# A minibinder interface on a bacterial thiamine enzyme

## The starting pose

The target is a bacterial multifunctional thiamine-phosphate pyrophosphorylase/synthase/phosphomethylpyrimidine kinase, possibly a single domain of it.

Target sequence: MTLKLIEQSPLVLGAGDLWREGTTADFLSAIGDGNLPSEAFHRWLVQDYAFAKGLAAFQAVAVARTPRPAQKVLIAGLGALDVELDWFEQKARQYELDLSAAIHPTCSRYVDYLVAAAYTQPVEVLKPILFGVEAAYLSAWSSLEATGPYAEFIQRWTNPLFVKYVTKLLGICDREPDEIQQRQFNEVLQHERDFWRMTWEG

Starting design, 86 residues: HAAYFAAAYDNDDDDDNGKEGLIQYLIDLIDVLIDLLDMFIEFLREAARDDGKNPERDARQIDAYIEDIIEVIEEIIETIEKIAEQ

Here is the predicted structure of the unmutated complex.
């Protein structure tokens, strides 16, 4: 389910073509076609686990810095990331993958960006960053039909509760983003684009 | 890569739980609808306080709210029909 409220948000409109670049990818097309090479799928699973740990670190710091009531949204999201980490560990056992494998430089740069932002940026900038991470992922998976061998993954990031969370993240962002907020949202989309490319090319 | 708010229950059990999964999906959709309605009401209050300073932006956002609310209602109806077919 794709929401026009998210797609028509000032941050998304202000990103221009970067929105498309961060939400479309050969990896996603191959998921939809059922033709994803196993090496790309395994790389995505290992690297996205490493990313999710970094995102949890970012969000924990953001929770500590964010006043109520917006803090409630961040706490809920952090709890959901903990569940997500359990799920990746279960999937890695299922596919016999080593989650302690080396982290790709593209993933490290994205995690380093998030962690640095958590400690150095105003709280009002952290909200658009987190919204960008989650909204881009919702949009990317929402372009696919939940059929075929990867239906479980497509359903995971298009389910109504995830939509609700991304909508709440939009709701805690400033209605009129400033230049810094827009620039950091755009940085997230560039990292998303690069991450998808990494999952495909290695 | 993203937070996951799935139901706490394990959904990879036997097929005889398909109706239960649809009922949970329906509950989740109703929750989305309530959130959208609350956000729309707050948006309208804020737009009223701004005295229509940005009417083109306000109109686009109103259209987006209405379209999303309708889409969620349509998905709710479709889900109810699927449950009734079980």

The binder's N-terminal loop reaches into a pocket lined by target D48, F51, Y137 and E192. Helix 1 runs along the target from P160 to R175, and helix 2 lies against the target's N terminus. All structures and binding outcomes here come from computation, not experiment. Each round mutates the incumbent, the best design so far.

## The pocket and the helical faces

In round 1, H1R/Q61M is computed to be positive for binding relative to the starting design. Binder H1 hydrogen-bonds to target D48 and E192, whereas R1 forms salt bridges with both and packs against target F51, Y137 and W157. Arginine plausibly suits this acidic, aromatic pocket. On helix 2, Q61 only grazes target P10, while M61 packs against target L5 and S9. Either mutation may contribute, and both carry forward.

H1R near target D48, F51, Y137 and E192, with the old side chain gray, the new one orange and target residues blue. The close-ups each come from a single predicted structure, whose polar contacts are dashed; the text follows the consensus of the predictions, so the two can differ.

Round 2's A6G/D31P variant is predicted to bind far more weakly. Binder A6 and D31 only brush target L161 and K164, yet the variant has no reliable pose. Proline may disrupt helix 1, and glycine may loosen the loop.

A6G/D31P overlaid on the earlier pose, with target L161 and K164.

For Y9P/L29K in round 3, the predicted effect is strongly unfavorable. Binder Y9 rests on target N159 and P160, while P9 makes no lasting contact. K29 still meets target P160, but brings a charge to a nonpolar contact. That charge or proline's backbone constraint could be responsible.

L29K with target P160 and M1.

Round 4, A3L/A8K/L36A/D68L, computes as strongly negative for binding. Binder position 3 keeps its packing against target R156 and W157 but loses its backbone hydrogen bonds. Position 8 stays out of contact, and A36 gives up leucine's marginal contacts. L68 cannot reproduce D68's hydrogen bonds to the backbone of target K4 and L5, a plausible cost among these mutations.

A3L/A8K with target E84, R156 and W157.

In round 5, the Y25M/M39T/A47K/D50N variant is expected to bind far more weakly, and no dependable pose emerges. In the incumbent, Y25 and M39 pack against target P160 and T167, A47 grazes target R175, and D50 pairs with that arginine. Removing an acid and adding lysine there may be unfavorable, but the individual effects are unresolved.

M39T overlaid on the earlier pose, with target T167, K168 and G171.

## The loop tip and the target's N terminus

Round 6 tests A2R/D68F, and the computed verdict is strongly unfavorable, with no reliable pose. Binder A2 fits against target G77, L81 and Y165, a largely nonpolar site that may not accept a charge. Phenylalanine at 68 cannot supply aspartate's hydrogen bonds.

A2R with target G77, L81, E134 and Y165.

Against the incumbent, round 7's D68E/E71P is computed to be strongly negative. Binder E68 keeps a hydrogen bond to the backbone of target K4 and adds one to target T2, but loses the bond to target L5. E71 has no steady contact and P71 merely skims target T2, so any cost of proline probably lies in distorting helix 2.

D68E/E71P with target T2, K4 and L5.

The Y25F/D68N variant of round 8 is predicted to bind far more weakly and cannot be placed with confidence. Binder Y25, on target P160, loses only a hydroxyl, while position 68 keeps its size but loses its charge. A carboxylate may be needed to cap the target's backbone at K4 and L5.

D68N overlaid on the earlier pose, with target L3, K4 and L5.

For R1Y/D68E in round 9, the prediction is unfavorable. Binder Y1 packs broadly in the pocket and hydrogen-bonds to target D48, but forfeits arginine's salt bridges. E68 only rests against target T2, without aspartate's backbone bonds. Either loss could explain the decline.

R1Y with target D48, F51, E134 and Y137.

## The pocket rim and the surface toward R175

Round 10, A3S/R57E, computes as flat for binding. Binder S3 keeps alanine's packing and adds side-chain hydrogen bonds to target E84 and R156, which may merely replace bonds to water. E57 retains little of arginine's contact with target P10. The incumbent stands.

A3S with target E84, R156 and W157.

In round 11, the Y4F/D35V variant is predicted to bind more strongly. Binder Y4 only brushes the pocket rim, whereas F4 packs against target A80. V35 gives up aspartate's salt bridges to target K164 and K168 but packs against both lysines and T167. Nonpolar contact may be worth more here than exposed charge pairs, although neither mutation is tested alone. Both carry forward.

▸ Task requirements:
Starting at the line above that contains "The Y25F/D68N variant", write out each line exactly until the line that contains "For R1Y/D68E in" has been written, and stop there.

▸ Exercise answer:
The Y25F/D68N variant of round 8 is predicted to bind far more weakly and cannot be placed with confidence. Binder Y25, on target P160, loses only a hydroxyl, while position 68 keeps its size but loses its charge. A carboxylate may be needed to cap the target's backbone at K4 and L5.

D68N overlaid on the earlier pose, with target L3, K4 and L5.

For R1Y/D68E in round 9, the prediction is unfavorable. Binder Y1 packs broadly in the pocket and hydrogen-bonds to target D48, but forfeits arginine's salt bridges. E68 only rests against target T2, without aspartate's backbone bonds. Either loss could explain the decline.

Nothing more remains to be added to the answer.